I've been raped and experienced different types of sexual assault and verbal and emotional abuse. Today I was told that someone very close to me in my family was date raped very recently. Something I too have experienced. To put it simply I'm reacting very badly to the news. I can be specific if need be.

I called my therapist left a message and never heard back from her. My question is can hearing of my family member's trauma traumatize me? Especially considering it's a trauma I once experienced too? I feel like this is kind of an odd question. But I'm struggling and I'm having a very hard time processing this.
 
Your therapist will give you a better answer. Someone posted a couple of weeks ago asking of as a 911 dispatcher, she could be traumatized. The official definition (DSM V) says that witnesses to traumatic events can be traumatized. So it sort of depends on what "witness" means. Does it mean you have to be there, or just hear about it?

What is clear is that hearing about a trauma to someone else can act as a trigger for you. So you're re-experiencing your own trauma when you hear about someone else, close to you, having the same experience.

Hope that helps.
 
Thank you WillyKat. It's definitely helpful to hear. I was aware of myself enough to know that I was badly triggered. I don't like to use the term dissociate too casually as I'm not a professional. But if my understanding of the term and my past experiences are right then I did a lot of dissociating.

I won't say that I had flashbacks. Or maybe I did have emotional flashbacks though. But I had many surges of being flooded with vivid memories of my own experience. I shook for a good 40 minutes and had that dissociated like feeling for at least an hour after being told of what happened.

After having overwhelming emotions is when I started to feel very dazed. Physically I calmed down some from there and I went numb. Tears rolled down my face but I didn't weep or sob per se.

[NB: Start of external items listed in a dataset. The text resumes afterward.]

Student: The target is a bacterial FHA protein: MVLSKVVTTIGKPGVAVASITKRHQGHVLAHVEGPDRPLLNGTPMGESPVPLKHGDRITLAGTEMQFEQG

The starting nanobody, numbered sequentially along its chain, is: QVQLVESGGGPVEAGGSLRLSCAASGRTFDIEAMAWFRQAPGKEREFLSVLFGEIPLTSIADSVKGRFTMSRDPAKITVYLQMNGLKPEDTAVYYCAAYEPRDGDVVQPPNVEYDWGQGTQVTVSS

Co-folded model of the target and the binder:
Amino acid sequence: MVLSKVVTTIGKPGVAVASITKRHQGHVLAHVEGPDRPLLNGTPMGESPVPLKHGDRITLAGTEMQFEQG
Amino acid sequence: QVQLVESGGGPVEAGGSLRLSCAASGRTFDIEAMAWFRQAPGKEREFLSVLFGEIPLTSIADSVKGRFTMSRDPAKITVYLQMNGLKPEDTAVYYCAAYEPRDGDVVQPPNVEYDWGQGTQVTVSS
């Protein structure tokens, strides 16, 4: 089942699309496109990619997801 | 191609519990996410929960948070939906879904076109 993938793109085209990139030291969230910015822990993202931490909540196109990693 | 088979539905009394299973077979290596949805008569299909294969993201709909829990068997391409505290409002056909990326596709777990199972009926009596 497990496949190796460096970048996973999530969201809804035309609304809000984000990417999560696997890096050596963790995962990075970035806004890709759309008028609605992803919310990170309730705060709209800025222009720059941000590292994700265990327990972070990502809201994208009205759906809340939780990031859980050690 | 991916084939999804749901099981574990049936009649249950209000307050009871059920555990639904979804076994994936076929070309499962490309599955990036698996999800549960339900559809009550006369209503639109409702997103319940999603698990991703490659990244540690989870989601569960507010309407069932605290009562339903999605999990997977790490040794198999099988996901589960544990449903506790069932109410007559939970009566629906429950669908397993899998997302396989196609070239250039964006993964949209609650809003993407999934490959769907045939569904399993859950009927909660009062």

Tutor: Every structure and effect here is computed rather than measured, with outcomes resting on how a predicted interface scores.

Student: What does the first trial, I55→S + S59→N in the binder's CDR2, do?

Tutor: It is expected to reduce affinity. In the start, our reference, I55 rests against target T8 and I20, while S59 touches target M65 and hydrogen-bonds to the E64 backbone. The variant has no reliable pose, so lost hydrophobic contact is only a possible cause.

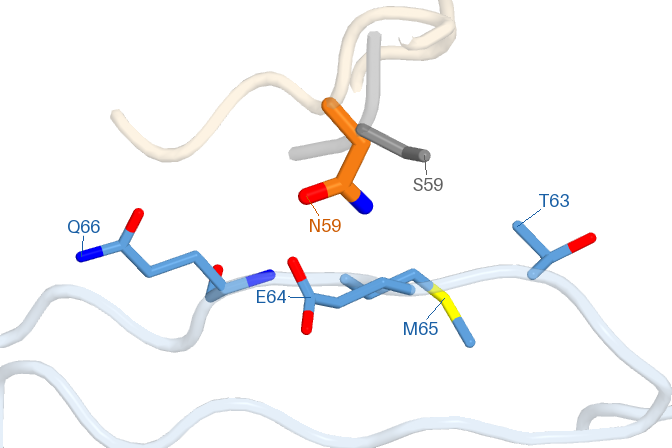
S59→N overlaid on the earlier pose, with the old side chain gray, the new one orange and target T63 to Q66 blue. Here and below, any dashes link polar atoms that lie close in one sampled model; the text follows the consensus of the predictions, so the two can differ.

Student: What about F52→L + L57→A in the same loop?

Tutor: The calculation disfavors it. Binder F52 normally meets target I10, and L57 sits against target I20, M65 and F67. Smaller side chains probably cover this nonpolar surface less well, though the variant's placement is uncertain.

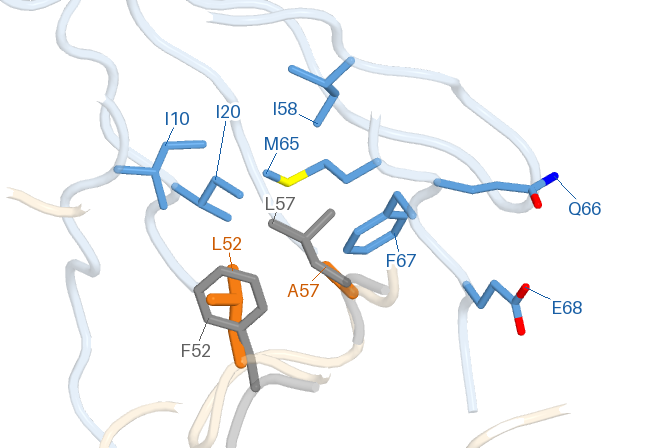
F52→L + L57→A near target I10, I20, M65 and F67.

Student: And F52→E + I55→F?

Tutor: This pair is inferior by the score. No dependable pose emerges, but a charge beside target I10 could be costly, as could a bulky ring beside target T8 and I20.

I keep trying to process this and make sense of what happened so that I can deal with it and be there for the person. But I'm finding talking to them and thinking of them and their experience is actually just re triggering me all over again. I feel terrible because they need me to be there for them. And I want to be. But I'm triggered in different ways. This is very hard.
 
That's true franciemarie. I did release some of the energy. Although for me sometimes the shaking and crying is how I go into those moments instead of coming out of them that way.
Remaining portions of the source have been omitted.